Surely the finding, distilling and presenting of Information is Information Management? Surely the making of information available through portals is also Information Management, or that subset of it called content management?
To my mind, this confusion between Information and Knowledge, and the linked confusion (tending towards a mis-identification in some cases) between Information Management and Knowledge Management remains a deeper and a more persistent confusion than that between Knowledge Management and Organisational Learning. Unfortunately I think this confusion will be with us for a long time to come.
3 comments:
ahh the eternal confusion ! I love your closing paragraphs and your misgivings about KM being used as a trendy (still ?) marketing gloss for what are often in reality Information Management concepts and products. I gave a presentation at an AIIM (ECM association) conference some years ago suggesting you cannot achieve the goals of a KM strategy without good Information Management, but the two disciplines maybe related but are not the same. Perhaps the confusion persists as IT or more technical people are drawn to the field via Info Management as opposed to Organizational Learning experts or people with HR related expertise - what do you think ?

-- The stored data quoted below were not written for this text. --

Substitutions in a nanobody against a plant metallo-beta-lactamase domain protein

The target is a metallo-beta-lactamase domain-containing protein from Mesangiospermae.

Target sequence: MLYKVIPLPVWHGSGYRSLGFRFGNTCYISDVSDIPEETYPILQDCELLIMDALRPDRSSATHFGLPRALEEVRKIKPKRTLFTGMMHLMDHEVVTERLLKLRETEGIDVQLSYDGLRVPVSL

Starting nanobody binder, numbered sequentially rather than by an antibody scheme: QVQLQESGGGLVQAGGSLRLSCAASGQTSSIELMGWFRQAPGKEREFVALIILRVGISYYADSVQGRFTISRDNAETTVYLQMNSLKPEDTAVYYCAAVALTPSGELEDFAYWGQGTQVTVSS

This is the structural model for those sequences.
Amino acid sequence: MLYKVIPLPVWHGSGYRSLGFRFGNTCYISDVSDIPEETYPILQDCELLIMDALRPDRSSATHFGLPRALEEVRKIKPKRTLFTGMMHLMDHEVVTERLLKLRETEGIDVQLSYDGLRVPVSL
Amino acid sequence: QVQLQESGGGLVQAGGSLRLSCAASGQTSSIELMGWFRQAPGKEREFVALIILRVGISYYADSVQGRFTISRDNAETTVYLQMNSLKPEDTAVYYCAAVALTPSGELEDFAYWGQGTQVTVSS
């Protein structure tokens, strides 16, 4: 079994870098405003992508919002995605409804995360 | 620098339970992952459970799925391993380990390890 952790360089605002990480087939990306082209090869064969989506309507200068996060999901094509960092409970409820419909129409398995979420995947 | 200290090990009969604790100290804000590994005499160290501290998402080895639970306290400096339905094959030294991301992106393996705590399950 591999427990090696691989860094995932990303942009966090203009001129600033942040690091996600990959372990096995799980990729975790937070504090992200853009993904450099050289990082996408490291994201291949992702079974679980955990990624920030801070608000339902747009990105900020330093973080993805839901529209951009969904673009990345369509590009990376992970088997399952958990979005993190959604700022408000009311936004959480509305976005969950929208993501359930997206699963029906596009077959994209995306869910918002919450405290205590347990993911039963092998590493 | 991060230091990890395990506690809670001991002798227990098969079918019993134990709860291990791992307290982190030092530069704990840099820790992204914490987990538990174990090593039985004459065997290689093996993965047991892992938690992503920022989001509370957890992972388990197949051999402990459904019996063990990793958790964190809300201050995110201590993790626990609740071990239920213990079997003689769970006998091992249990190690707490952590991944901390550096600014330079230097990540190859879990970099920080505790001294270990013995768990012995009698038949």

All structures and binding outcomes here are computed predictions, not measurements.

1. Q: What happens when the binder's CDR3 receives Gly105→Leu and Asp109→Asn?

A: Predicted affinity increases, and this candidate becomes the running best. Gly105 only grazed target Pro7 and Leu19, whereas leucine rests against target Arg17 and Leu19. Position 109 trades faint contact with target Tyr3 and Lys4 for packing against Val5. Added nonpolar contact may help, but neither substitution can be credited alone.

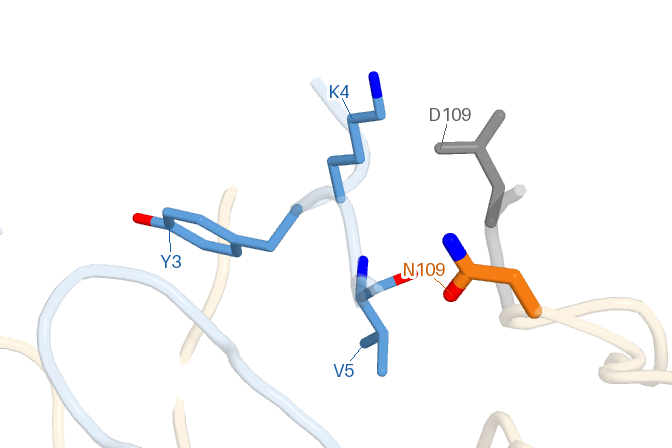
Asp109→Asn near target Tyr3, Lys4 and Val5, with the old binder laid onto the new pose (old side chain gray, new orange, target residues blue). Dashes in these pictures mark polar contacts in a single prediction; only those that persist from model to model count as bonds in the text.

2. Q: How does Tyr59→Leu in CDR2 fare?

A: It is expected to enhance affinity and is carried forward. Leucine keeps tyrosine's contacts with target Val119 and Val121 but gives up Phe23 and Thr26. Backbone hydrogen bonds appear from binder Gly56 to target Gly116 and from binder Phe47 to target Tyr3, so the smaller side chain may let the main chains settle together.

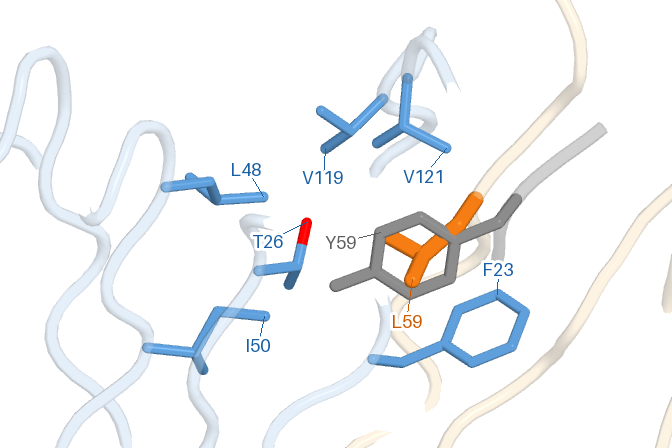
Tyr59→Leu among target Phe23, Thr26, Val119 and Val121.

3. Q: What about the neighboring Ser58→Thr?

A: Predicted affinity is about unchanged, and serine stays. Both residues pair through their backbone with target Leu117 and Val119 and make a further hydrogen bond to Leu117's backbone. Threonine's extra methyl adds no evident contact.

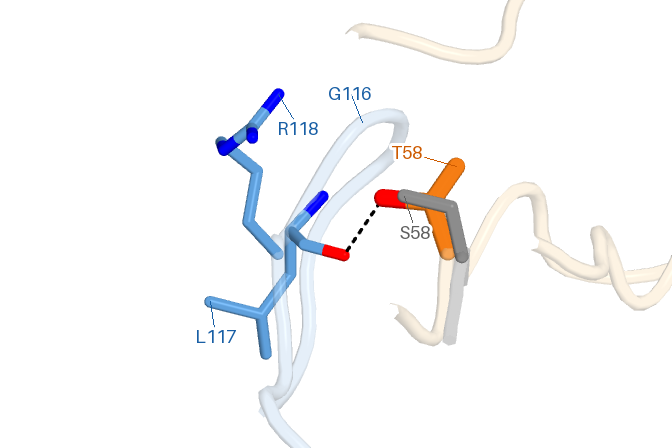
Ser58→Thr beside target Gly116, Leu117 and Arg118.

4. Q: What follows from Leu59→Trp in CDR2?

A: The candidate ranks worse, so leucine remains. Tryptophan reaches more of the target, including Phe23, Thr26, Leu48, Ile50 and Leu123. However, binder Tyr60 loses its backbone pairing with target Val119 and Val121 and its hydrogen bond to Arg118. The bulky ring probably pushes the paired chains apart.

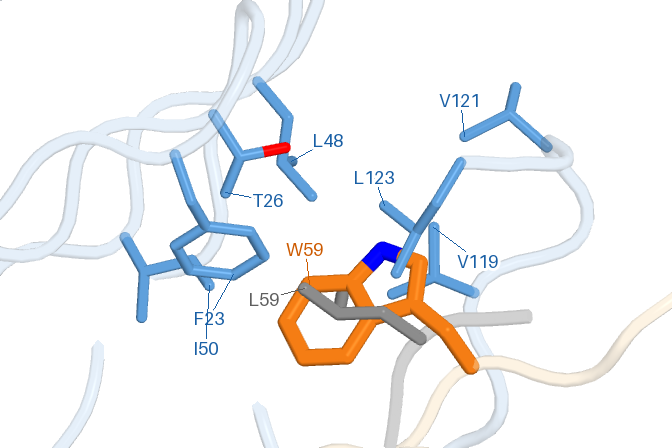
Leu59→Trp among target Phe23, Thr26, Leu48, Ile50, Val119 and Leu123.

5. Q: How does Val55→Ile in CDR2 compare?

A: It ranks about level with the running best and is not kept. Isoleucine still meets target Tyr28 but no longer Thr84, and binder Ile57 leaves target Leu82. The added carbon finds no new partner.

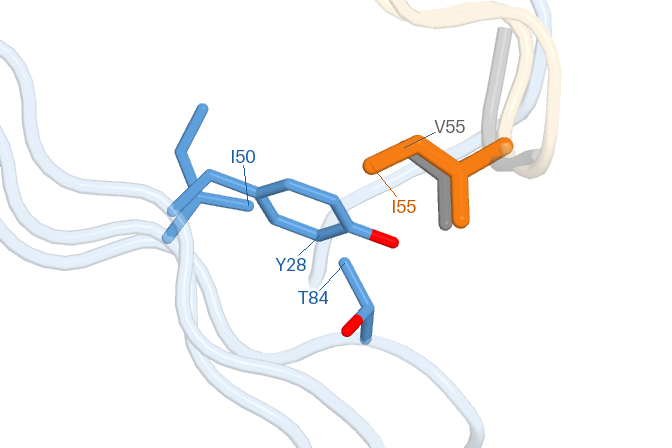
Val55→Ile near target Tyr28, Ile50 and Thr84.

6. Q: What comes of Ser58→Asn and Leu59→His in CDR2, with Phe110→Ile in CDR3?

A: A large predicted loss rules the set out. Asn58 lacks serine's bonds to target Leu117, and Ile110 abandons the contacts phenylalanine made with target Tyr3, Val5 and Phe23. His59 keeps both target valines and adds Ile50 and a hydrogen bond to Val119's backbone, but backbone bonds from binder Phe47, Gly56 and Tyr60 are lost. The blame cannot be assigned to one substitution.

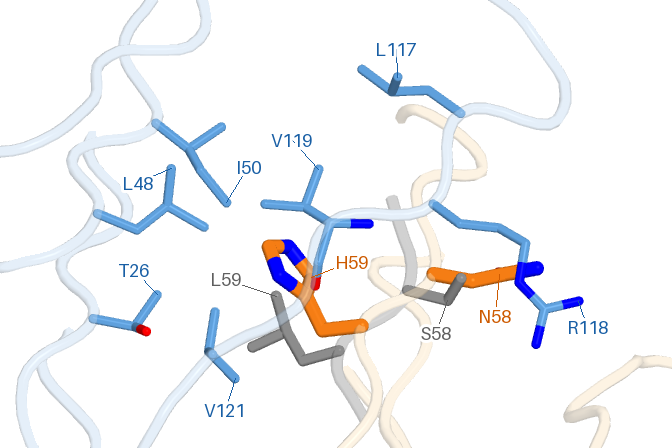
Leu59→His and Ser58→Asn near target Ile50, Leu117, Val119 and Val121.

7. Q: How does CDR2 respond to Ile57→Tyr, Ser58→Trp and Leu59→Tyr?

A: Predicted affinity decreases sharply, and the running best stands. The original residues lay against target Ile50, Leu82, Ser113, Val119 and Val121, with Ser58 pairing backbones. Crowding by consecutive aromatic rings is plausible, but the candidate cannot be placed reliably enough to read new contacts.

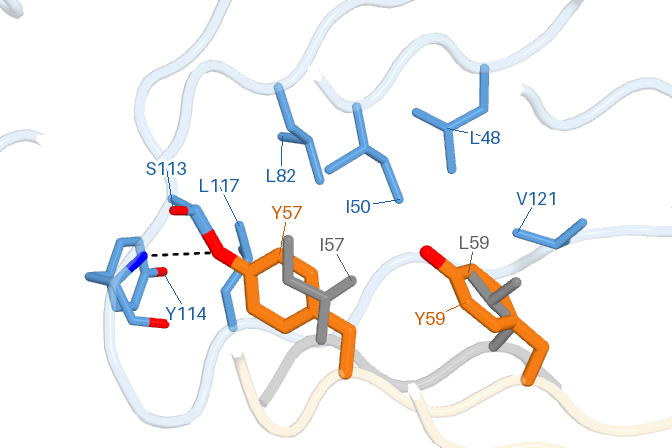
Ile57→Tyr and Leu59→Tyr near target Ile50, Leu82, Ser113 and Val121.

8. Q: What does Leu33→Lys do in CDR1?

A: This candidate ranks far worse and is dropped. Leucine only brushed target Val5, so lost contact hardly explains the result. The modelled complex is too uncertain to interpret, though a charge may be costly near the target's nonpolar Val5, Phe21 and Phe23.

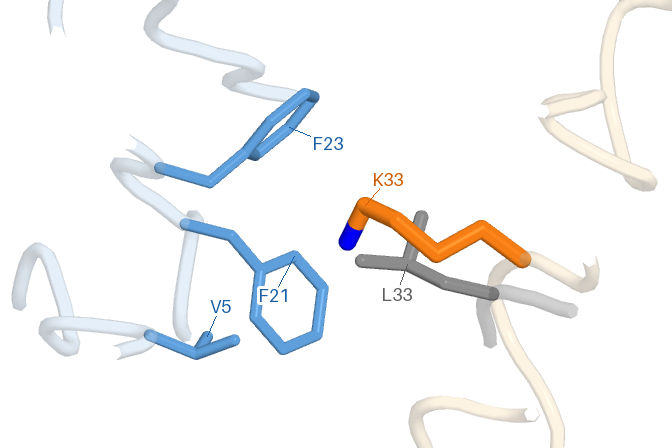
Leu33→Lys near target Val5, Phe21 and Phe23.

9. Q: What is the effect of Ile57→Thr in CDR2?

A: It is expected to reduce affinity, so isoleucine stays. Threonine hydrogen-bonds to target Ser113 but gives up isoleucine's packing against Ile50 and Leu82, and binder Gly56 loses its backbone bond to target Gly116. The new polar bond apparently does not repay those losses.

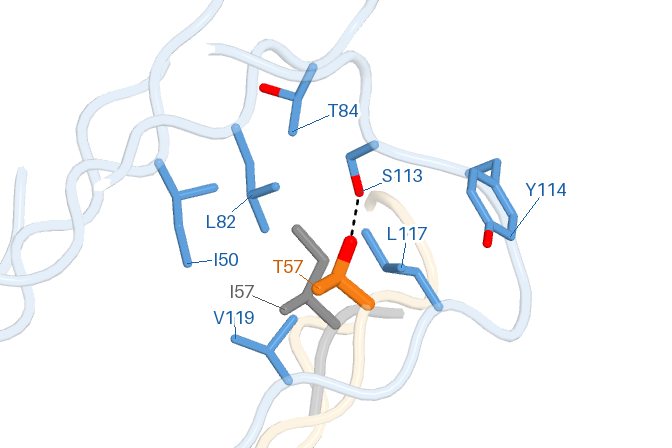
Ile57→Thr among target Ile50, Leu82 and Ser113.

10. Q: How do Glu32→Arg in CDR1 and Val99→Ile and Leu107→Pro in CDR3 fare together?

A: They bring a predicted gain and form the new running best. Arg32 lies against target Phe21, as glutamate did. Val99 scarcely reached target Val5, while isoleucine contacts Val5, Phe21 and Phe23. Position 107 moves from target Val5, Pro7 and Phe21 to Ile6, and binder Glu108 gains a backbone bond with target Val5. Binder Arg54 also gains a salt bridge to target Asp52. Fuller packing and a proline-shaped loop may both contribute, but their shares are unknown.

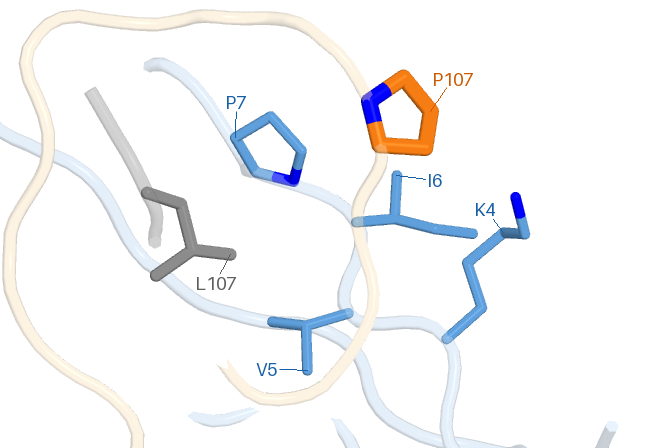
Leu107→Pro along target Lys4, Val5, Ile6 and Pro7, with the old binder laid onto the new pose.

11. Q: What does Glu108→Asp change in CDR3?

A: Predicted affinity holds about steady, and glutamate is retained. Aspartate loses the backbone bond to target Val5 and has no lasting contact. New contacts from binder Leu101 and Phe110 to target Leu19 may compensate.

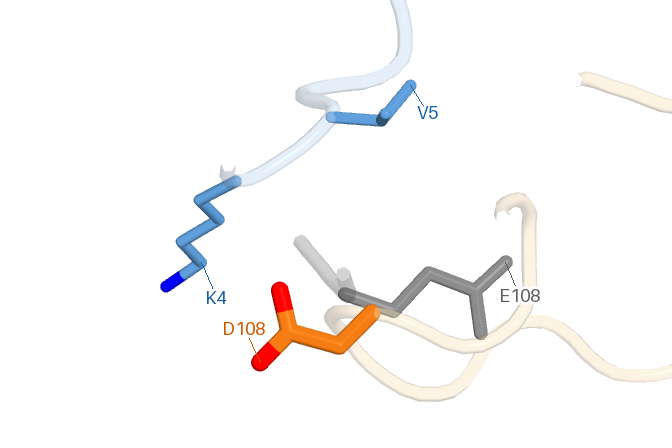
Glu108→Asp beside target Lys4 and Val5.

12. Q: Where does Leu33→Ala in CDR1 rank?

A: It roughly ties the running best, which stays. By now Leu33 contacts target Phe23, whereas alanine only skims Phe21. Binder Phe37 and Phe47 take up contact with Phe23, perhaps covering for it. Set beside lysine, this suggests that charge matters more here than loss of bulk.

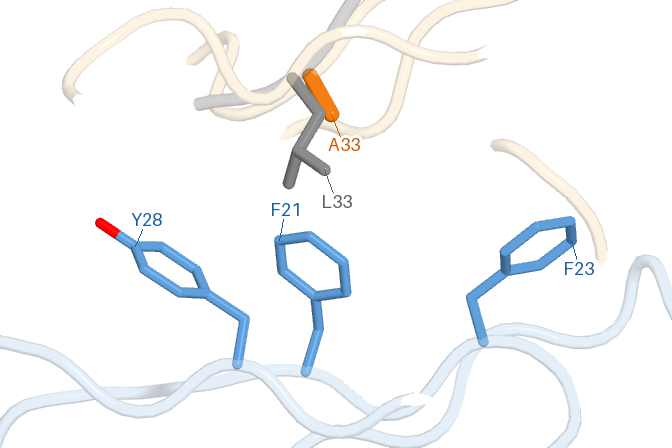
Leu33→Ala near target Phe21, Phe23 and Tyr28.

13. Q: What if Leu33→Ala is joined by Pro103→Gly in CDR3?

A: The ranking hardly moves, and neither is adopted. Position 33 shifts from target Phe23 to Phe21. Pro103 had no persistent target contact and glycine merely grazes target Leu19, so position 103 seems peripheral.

I have often suggested, Jed, that this confusion stems from a deficiency in the English language, which uses the same word (Knowledge) for two things - the ability to recall facts, and mastery of a topic or practice. See here for an explanation. http://www.nickmilton.com/2011/07/knowledge-management-term-lost-in.html
Facts can be written as information, hence the overlap between KM and IM. Some simple knowledge can be codified as information. These areas of knowledge are easy to work with, using IM tools. Unfortunately in some areas this has become the WHOLE of KM.
Practice mastery, especially organisational mastery, is far harder to work with, and does not lend itself to simple IT solutions.
Agree entirely ! I don't see an easy way past this lexical log jam, so I guess we have to just keep working at it. At least a common agreement among practitioners that there is overlap with IM, and we might be practitioners and experts in both, but that they are still different disciplines.